Ich sage immer, ich sei bereits zu einer anderen Feier eingeladen – ist groß auf der Plakatwand zu lesen. Weiter würde es heißen: „weil mir das Geld für ein Geburtstagsgeschenk fehlt“. Kinderarmut in Deutschland, allgegenwärtig, doch meist nicht sichtbar – und viele wollen es nicht sehen, sind sich die Organisatoren der Aktion „Kein Kind in Armut“ des evangelischen Kirchenkreises sicher. Gestern stellten sie ihr Jahresprogramm zu diesem Thema im Café Komm vor.

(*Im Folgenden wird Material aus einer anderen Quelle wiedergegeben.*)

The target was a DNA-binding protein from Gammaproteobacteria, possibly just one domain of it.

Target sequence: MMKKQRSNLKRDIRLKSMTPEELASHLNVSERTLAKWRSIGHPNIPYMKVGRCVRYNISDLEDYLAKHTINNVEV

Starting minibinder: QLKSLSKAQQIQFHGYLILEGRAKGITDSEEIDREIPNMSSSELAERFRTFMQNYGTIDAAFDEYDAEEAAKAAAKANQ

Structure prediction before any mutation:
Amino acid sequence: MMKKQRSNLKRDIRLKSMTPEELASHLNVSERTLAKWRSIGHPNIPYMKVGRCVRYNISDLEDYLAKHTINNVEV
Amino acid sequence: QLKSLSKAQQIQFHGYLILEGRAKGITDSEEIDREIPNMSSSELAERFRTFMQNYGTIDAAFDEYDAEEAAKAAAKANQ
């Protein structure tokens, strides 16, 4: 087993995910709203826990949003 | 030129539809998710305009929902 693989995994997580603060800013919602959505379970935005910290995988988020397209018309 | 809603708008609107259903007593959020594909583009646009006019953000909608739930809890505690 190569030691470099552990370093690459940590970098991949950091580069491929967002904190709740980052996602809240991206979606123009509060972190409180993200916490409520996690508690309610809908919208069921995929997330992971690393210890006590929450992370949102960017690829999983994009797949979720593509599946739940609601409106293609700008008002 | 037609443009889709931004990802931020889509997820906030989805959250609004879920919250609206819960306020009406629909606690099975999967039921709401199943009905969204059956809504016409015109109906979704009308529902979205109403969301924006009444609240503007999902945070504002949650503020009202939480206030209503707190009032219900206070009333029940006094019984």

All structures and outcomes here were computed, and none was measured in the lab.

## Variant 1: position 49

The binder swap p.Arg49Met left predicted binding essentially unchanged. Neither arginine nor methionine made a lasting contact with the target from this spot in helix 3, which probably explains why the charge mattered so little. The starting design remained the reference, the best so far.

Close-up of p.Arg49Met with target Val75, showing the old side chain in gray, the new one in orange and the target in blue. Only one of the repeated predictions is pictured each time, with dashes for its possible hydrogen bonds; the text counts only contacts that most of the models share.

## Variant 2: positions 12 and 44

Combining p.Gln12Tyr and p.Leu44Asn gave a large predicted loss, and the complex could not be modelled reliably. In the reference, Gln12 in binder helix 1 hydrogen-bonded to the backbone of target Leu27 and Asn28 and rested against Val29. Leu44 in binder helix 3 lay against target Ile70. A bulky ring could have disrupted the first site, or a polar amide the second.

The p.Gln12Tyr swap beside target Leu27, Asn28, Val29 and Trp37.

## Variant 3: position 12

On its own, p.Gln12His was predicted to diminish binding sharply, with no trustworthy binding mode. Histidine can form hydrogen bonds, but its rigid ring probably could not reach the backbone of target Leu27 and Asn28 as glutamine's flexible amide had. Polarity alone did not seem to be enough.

„Seit Jahren führen wir Diskussionen über Kinderarmut, werden Konzepte erarbeitet, stellen Politiker ihre Visionen vor jeder Wahl vor, doch Kinderarmut gibt es wie eh und je“, berichtet Alexandra Schwedtmann, Geschäftsführerin der Diakonie. Seit 18 Jahren sei sie Sozialarbeiterin und werde noch immer damit konfrontiert. Nun hätte die Bundespolitik eine Kindergrundsicherung angekündigt – ob es klappt bliebe abzuwarten.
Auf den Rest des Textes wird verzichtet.